20:00 I think there is a way to do that in a more intuitive way than to force the product that corresponds to it. There will be a way to axiomatize that in a more intuitive way, firstly, and secondly, it would be to do less explicitly the geometry expressed by abstracting space-time. And that will allow us at the end to find the space-time. I think that one thing to do is, in one way or another, to extend all this to a kind of notion of causality, not in its own way. Then we will want to expand it in such a way that it can describe this case as a particular case or a limit case, but that it is defined.

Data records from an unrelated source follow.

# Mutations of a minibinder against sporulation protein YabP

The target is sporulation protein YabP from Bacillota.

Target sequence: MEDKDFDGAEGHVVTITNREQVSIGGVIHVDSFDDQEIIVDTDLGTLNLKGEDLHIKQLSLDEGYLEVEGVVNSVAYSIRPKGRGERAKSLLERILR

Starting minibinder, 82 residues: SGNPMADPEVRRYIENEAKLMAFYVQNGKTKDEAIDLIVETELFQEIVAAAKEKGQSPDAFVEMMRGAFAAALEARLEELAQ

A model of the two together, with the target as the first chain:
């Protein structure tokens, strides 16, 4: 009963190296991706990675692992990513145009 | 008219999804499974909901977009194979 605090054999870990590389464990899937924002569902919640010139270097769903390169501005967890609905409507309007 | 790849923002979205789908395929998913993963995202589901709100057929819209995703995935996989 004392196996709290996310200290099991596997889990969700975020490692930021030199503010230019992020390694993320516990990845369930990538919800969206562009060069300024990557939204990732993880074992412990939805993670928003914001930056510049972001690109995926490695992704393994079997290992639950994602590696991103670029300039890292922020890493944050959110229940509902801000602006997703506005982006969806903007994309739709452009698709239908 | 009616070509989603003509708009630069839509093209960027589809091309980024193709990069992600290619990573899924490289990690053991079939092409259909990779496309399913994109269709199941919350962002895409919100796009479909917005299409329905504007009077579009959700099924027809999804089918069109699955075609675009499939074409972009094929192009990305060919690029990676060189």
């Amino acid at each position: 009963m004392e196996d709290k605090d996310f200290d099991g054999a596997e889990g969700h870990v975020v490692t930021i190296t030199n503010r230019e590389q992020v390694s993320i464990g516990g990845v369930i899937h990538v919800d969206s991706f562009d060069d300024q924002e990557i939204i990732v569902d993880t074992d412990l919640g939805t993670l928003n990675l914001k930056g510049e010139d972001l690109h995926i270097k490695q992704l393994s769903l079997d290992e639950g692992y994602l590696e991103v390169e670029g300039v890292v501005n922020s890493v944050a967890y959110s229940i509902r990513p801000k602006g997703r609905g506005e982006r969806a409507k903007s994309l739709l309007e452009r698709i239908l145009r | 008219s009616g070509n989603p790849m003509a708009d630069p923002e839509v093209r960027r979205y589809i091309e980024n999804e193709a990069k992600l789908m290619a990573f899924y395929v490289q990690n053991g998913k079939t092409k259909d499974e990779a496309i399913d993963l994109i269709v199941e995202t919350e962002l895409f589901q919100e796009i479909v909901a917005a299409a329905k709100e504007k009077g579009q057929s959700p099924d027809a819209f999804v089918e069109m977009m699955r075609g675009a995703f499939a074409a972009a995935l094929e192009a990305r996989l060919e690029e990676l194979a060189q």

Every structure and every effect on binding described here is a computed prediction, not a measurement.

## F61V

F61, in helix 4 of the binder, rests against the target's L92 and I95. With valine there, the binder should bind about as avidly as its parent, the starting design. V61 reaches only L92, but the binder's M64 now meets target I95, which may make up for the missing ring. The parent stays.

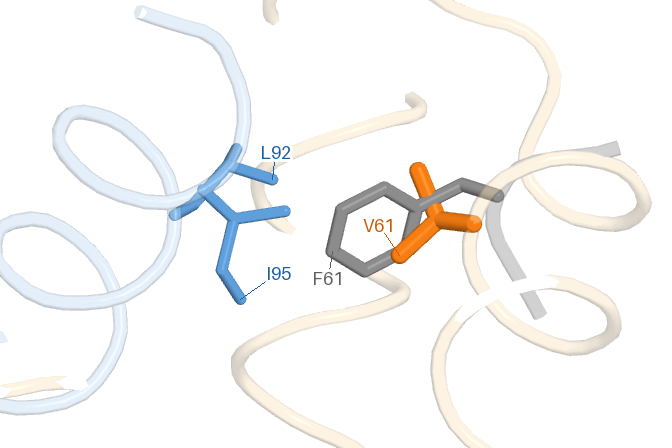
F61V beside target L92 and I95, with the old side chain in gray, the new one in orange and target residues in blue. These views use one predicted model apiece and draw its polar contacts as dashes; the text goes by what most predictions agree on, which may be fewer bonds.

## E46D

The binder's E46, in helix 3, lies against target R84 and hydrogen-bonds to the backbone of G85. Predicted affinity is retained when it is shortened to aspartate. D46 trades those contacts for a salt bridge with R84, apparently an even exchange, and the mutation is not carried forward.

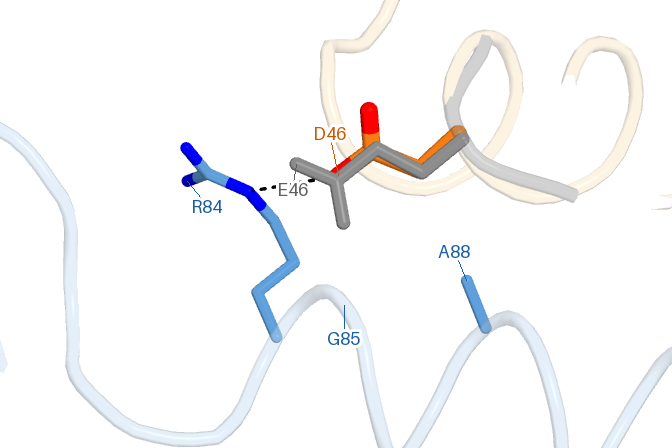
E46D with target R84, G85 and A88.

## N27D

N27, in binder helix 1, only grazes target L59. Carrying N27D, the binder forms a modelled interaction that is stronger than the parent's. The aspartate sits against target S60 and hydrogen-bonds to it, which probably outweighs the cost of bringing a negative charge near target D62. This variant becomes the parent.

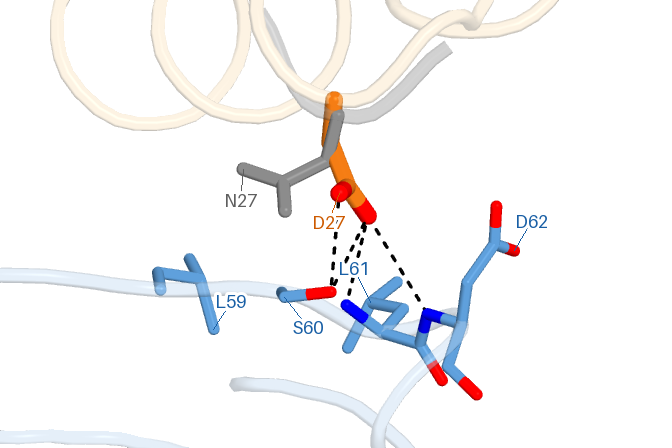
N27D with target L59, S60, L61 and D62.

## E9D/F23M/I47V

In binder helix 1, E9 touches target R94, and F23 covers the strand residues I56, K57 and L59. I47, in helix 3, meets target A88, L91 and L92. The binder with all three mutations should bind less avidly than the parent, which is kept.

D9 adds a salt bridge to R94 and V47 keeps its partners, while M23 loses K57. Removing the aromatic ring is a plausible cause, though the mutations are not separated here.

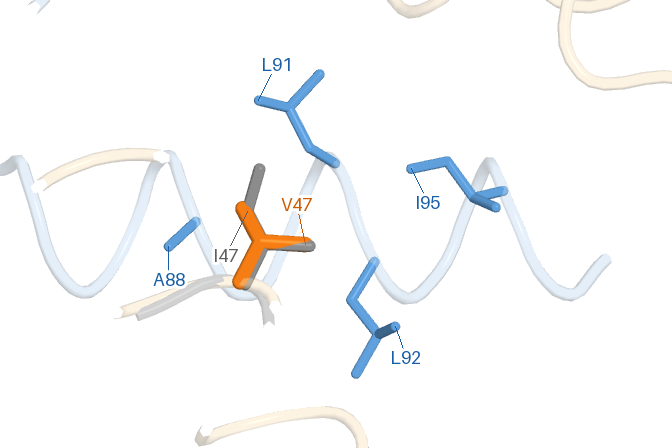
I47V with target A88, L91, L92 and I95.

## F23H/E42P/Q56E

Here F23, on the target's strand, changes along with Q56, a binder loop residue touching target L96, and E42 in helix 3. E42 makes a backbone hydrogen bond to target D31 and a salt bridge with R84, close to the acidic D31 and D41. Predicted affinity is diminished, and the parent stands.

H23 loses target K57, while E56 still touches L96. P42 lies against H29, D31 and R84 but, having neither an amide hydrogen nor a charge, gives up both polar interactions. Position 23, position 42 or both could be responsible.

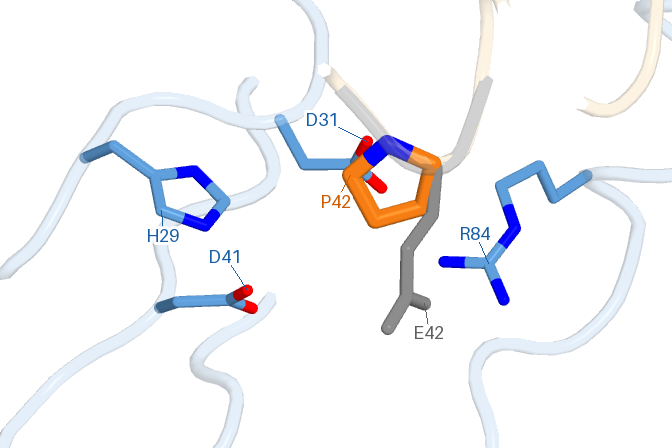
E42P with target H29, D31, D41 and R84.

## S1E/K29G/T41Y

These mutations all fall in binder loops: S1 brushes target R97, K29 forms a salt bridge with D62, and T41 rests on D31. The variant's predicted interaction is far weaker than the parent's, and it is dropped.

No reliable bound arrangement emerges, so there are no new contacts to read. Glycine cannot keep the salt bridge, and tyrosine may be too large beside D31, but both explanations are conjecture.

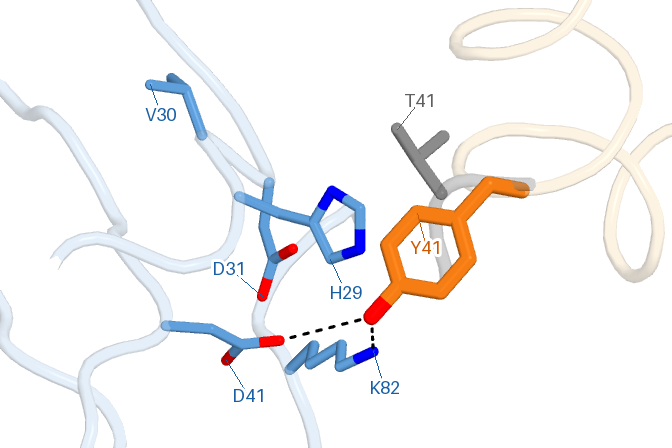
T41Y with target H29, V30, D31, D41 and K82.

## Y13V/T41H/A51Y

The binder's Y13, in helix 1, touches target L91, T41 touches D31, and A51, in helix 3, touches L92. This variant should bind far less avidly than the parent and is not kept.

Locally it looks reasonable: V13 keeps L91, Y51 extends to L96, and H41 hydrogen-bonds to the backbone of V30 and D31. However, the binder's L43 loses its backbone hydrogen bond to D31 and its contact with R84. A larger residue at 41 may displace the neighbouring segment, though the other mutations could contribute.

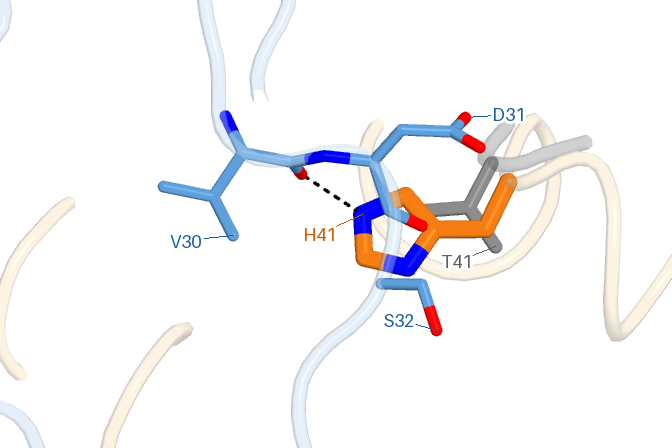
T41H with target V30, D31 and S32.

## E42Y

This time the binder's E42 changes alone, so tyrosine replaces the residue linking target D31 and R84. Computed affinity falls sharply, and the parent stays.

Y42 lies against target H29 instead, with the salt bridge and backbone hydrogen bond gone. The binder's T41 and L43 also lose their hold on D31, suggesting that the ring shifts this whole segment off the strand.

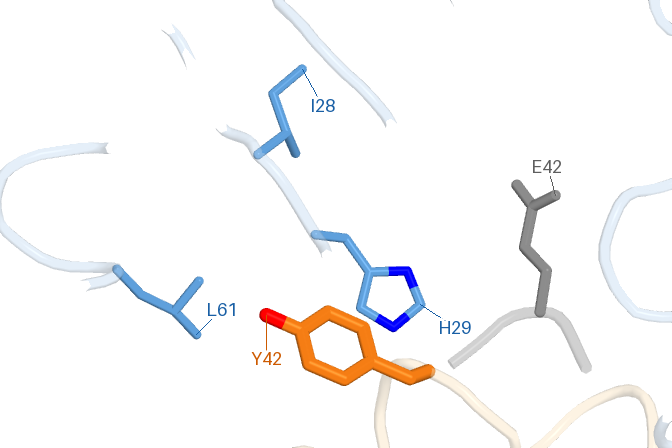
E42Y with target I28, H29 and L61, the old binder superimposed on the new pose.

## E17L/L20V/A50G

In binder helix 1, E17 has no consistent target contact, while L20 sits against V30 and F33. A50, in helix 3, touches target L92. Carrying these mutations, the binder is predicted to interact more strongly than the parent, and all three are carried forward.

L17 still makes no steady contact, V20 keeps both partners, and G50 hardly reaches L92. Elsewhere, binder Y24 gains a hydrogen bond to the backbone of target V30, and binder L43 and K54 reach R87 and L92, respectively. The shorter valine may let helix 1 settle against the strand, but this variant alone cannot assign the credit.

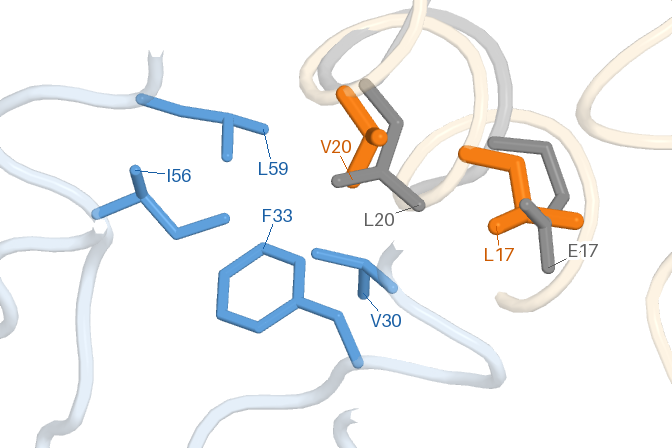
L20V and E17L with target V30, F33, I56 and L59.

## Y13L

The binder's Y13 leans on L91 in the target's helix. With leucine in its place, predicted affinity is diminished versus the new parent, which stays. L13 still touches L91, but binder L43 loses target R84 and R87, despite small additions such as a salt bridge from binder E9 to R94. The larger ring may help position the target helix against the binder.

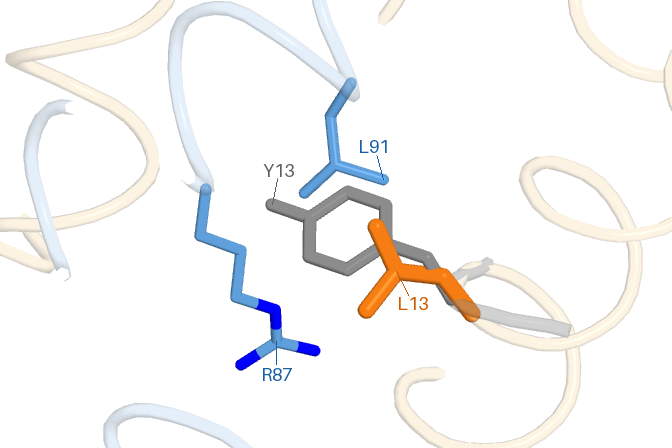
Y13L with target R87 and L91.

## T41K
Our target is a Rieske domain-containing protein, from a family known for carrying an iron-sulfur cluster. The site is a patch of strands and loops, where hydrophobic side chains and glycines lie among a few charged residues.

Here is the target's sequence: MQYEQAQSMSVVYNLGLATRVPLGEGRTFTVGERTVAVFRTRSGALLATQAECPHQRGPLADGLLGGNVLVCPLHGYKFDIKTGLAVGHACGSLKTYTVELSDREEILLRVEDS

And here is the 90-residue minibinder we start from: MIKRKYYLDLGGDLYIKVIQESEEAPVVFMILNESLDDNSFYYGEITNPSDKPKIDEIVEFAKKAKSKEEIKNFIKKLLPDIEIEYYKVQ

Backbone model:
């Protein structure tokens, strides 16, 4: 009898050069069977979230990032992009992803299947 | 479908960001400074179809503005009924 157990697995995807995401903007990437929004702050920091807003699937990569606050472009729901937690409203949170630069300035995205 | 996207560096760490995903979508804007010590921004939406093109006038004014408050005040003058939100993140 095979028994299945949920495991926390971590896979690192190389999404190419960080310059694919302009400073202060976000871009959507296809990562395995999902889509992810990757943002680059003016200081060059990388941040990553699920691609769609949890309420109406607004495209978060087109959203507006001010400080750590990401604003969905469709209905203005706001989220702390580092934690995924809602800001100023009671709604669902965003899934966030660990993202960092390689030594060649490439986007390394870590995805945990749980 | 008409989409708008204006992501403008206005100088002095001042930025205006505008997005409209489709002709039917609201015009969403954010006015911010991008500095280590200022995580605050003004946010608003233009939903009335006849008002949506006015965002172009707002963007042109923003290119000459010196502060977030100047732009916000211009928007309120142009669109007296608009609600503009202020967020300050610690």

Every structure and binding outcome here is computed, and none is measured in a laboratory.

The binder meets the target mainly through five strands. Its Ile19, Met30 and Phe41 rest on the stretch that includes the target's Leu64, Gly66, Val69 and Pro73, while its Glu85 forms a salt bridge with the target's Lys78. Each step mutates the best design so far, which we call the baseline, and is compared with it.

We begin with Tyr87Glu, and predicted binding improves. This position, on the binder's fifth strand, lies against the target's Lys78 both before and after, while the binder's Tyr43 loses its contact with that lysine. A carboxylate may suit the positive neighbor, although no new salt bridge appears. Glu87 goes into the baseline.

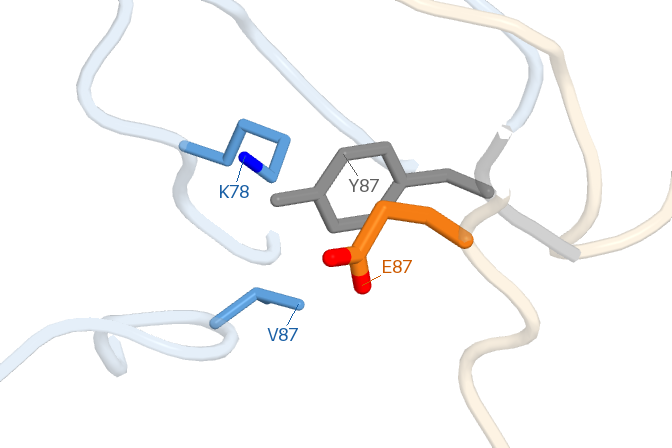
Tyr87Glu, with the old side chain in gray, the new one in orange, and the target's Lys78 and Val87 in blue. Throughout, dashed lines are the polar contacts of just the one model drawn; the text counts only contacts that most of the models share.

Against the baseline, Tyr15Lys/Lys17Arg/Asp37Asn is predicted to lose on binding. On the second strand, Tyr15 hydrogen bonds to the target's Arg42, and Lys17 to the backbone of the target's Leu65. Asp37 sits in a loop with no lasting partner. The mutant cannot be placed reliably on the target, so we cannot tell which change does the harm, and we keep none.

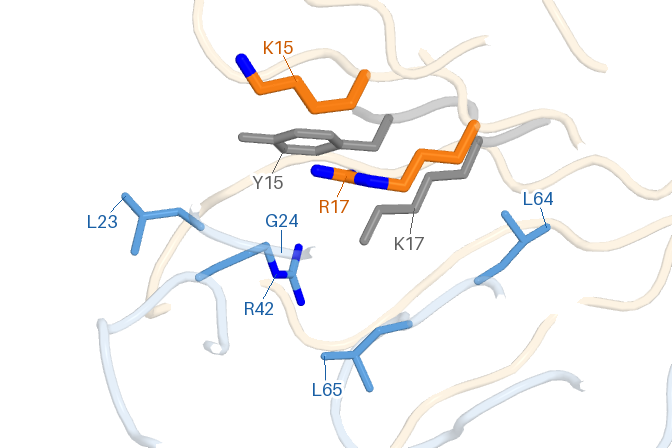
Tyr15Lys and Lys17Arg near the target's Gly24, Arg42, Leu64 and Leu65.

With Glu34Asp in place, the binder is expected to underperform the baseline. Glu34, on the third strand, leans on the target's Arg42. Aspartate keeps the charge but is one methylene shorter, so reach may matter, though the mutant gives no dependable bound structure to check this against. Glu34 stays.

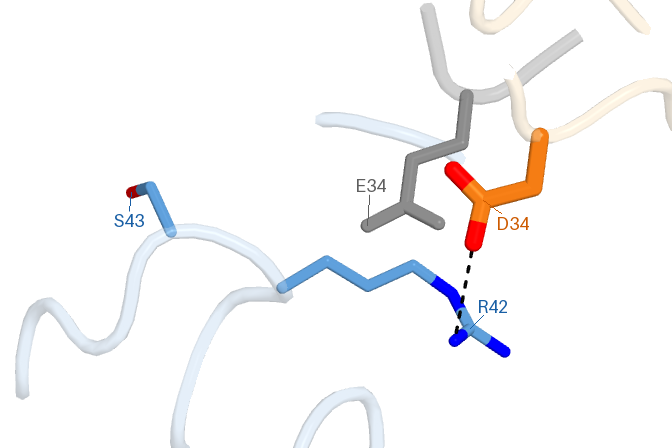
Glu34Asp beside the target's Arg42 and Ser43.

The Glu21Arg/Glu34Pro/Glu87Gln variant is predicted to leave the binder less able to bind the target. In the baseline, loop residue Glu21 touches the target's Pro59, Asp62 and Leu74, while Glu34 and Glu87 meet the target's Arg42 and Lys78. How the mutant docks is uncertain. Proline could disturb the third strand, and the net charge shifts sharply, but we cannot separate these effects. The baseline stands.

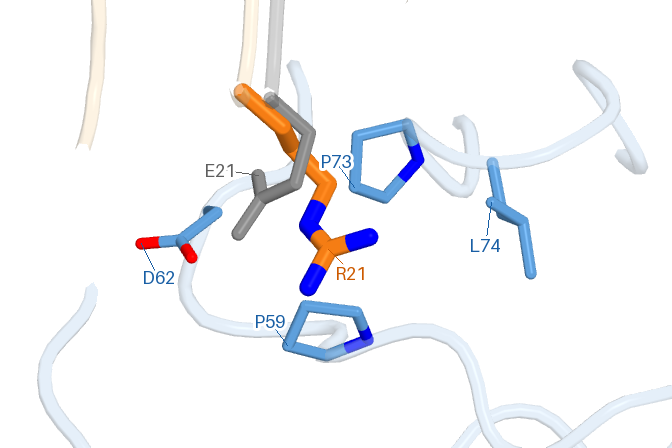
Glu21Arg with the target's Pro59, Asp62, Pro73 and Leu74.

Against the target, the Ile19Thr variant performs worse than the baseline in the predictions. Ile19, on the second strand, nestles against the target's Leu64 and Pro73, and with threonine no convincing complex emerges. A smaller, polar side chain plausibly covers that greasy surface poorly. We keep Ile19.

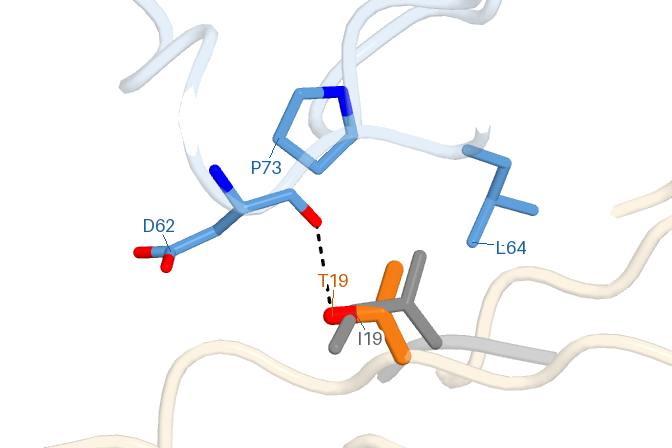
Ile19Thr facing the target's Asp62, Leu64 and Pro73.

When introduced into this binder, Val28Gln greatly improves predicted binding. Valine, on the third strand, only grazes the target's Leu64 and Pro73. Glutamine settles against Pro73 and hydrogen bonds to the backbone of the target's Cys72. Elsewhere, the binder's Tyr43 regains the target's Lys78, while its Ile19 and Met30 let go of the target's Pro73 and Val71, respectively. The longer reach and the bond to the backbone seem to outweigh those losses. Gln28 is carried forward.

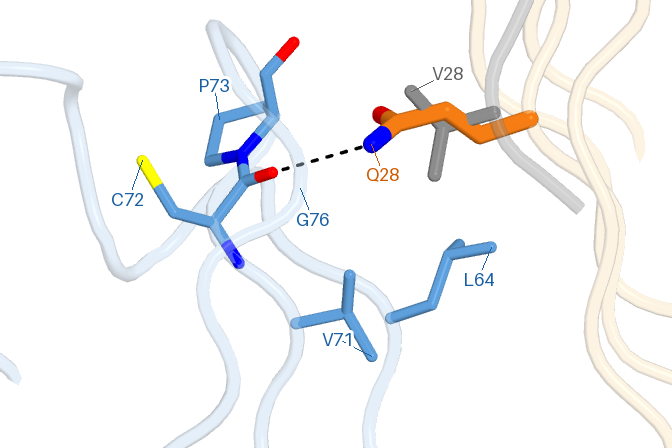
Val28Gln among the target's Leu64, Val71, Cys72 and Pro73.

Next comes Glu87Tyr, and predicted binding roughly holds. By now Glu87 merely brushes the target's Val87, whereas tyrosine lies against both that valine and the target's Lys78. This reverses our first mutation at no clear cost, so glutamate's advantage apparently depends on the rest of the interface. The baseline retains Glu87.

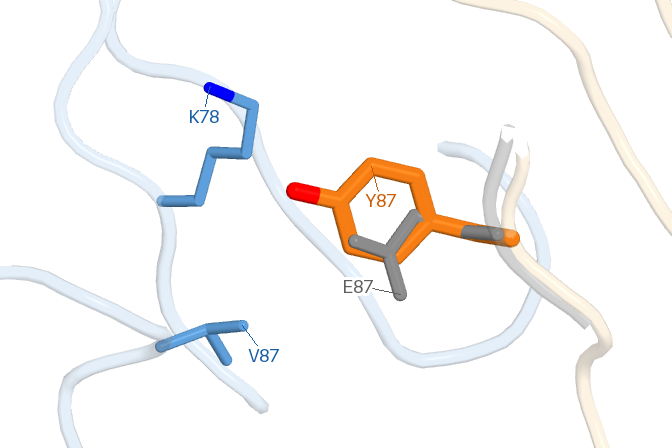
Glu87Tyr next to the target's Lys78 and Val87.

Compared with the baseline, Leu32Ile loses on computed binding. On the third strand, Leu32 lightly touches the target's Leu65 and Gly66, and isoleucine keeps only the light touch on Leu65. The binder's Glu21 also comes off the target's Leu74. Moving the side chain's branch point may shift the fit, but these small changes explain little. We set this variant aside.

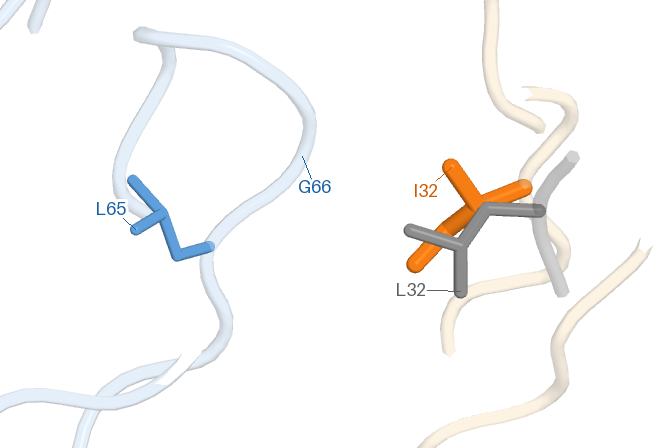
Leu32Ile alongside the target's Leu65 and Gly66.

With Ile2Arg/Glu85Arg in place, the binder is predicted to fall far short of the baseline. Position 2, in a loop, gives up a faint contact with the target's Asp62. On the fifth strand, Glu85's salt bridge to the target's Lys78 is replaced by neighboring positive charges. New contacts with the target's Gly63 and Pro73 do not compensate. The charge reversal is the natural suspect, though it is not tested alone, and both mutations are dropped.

Instead of making a theory of causal ensembles, as people do now, causal, it is a set, asking oneself if then, in a certain limit,

22:30 I'm going to do this exploration to see if it has already been published. We fix that in another session. I had a question. Who is my daughter? She is about to go to bed. Can you tell me in the chat? No, it's very simple. She is there. I'm waiting for her. She is there. I'm waiting for her. She is there. I'm waiting for her. I'm waiting for her. So, the Polar Code is the set of things that rely on the vectors of the world, isn't it? Yes, it is. Okay. It's the same thing. It's the same thing. It's the same thing. It's the same thing. It's the same thing. It's the same thing. It's the same thing. It's the same thing. It's the same thing. It's the same thing. It's the same thing. It's the same thing. It's the same thing. It's the same thing. It's the same thing. It's the same thing. It's the same thing. It's the same thing.

25:00 It's the same thing. It's the same thing. It's the same thing. Thank you for your attention. Thank you for your attention. Thank you for your attention.

27:30 Thank you for your attention. Thank you for your attention.